Data extracted from a collection:
◆ ◆ ◆ ◆
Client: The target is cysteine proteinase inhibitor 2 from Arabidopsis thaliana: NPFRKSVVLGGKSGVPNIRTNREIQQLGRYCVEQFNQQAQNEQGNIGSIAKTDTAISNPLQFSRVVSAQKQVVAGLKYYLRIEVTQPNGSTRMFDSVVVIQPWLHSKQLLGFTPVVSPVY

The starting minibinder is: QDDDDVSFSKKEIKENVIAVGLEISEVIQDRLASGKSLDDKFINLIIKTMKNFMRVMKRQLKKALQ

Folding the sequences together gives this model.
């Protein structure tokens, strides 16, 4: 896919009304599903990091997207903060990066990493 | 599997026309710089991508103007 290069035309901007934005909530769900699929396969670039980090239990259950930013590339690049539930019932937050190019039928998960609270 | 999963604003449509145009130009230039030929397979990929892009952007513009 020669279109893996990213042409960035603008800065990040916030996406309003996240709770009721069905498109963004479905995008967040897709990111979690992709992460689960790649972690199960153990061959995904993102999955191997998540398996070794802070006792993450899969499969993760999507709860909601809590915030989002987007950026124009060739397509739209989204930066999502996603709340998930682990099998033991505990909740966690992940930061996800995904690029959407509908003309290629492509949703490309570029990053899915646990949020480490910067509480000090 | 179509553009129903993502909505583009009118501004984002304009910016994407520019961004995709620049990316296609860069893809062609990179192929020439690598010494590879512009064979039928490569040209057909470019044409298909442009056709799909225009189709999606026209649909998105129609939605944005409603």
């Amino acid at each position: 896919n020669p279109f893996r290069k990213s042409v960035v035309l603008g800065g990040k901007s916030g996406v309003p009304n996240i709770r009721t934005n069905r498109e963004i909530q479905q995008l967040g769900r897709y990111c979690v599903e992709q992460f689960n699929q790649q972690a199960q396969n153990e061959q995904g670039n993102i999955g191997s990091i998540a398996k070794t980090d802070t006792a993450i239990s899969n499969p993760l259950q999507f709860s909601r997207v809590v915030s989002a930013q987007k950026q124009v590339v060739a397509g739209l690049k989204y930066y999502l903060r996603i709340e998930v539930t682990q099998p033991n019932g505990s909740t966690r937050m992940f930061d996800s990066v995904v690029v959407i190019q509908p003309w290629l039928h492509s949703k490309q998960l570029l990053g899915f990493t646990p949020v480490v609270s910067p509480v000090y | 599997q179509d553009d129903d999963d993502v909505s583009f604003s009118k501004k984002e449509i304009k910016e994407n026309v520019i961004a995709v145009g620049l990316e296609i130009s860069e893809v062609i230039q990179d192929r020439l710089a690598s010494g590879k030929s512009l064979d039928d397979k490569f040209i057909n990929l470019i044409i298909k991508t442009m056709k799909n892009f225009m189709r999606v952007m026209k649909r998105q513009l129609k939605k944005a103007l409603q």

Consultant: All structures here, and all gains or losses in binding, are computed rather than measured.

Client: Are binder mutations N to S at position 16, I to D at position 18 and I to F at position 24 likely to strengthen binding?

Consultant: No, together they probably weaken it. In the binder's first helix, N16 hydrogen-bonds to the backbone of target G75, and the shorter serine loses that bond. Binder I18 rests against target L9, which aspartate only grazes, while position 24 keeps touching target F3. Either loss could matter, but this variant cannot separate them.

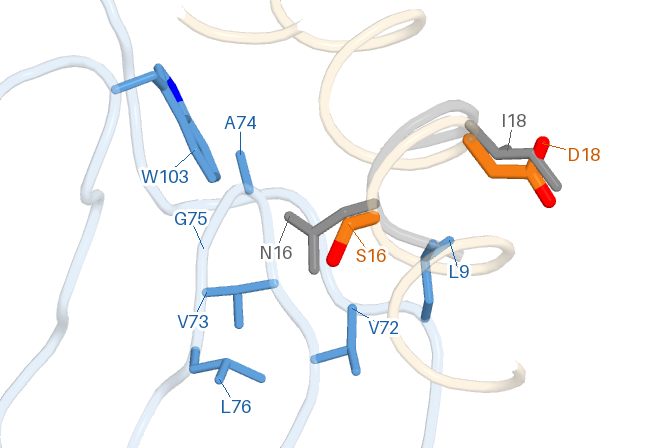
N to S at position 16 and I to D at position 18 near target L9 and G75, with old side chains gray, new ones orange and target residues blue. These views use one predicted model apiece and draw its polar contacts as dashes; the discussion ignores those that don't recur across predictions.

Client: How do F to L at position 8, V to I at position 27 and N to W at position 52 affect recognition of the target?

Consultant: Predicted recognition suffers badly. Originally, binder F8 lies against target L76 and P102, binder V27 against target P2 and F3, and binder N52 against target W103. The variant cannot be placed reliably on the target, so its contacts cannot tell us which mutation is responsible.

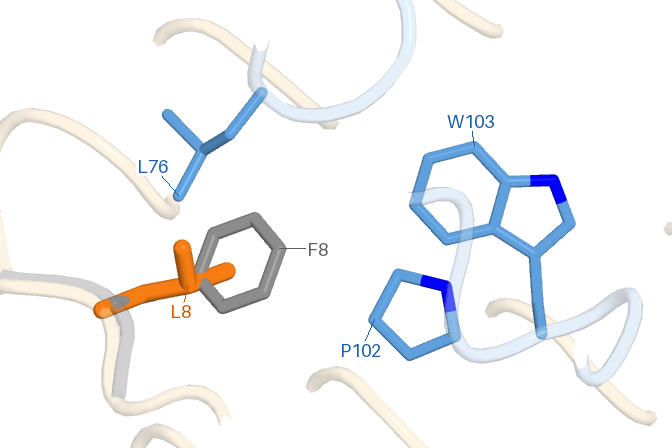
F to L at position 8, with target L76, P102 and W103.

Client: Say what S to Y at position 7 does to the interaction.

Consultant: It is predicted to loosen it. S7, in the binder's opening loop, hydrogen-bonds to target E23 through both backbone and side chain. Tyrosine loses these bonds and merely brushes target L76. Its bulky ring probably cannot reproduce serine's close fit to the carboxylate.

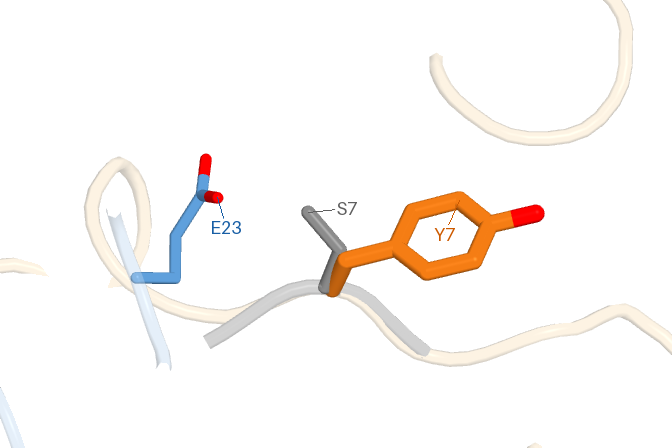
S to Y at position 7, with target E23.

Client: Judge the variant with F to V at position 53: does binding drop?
◆ ◆ ◆ ◆
TASK INSTRUCTIONS. When you reproduce the entries above, keep every word exact and leave the images out.

YOUR RESPONSE.
Client: The target is cysteine proteinase inhibitor 2 from Arabidopsis thaliana: NPFRKSVVLGGKSGVPNIRTNREIQQLGRYCVEQFNQQAQNEQGNIGSIAKTDTAISNPLQFSRVVSAQKQVVAGLKYYLRIEVTQPNGSTRMFDSVVVIQPWLHSKQLLGFTPVVSPVY

The starting minibinder is: QDDDDVSFSKKEIKENVIAVGLEISEVIQDRLASGKSLDDKFINLIIKTMKNFMRVMKRQLKKALQ

Folding the sequences together gives this model.
């Protein structure tokens, strides 16, 4: 896919009304599903990091997207903060990066990493 | 599997026309710089991508103007 290069035309901007934005909530769900699929396969670039980090239990259950930013590339690049539930019932937050190019039928998960609270 | 999963604003449509145009130009230039030929397979990929892009952007513009 020669279109893996990213042409960035603008800065990040916030996406309003996240709770009721069905498109963004479905995008967040897709990111979690992709992460689960790649972690199960153990061959995904993102999955191997998540398996070794802070006792993450899969499969993760999507709860909601809590915030989002987007950026124009060739397509739209989204930066999502996603709340998930682990099998033991505990909740966690992940930061996800995904690029959407509908003309290629492509949703490309570029990053899915646990949020480490910067509480000090 | 179509553009129903993502909505583009009118501004984002304009910016994407520019961004995709620049990316296609860069893809062609990179192929020439690598010494590879512009064979039928490569040209057909470019044409298909442009056709799909225009189709999606026209649909998105129609939605944005409603």
């Amino acid at each position: 896919n020669p279109f893996r290069k990213s042409v960035v035309l603008g800065g990040k901007s916030g996406v309003p009304n996240i709770r009721t934005n069905r498109e963004i909530q479905q995008l967040g769900r897709y990111c979690v599903e992709q992460f689960n699929q790649q972690a199960q396969n153990e061959q995904g670039n993102i999955g191997s990091i998540a398996k070794t980090d802070t006792a993450i239990s899969n499969p993760l259950q999507f709860s909601r997207v809590v915030s989002a930013q987007k950026q124009v590339v060739a397509g739209l690049k989204y930066y999502l903060r996603i709340e998930v539930t682990q099998p033991n019932g505990s909740t966690r937050m992940f930061d996800s990066v995904v690029v959407i190019q509908p003309w290629l039928h492509s949703k490309q998960l570029l990053g899915f990493t646990p949020v480490v609270s910067p509480v000090y | 599997q179509d553009d129903d999963d993502v909505s583009f604003s009118k501004k984002e449509i304009k910016e994407n026309v520019i961004a995709v145009g620049l990316e296609i130009s860069e893809v062609i230039q990179d192929r020439l710089a690598s010494g590879k030929s512009l064979d039928d397979k490569f040209i057909n990929l470019i044409i298909k991508t442009m056709k799909n892009f225009m189709r999606v952007m026209k649909r998105q513009l129609k939605k944005a103007l409603q």

Consultant: All structures here, and all gains or losses in binding, are computed rather than measured.

Client: Are binder mutations N to S at position 16, I to D at position 18 and I to F at position 24 likely to strengthen binding?

Consultant: No, together they probably weaken it. In the binder's first helix, N16 hydrogen-bonds to the backbone of target G75, and the shorter serine loses that bond. Binder I18 rests against target L9, which aspartate only grazes, while position 24 keeps touching target F3. Either loss could matter, but this variant cannot separate them.

N to S at position 16 and I to D at position 18 near target L9 and G75, with old side chains gray, new ones orange and target residues blue. These views use one predicted model apiece and draw its polar contacts as dashes; the discussion ignores those that don't recur across predictions.

Client: How do F to L at position 8, V to I at position 27 and N to W at position 52 affect recognition of the target?

Consultant: Predicted recognition suffers badly. Originally, binder F8 lies against target L76 and P102, binder V27 against target P2 and F3, and binder N52 against target W103. The variant cannot be placed reliably on the target, so its contacts cannot tell us which mutation is responsible.

F to L at position 8, with target L76, P102 and W103.

Client: Say what S to Y at position 7 does to the interaction.

Consultant: It is predicted to loosen it. S7, in the binder's opening loop, hydrogen-bonds to target E23 through both backbone and side chain. Tyrosine loses these bonds and merely brushes target L76. Its bulky ring probably cannot reproduce serine's close fit to the carboxylate.

S to Y at position 7, with target E23.

Client: Judge the variant with F to V at position 53: does binding drop?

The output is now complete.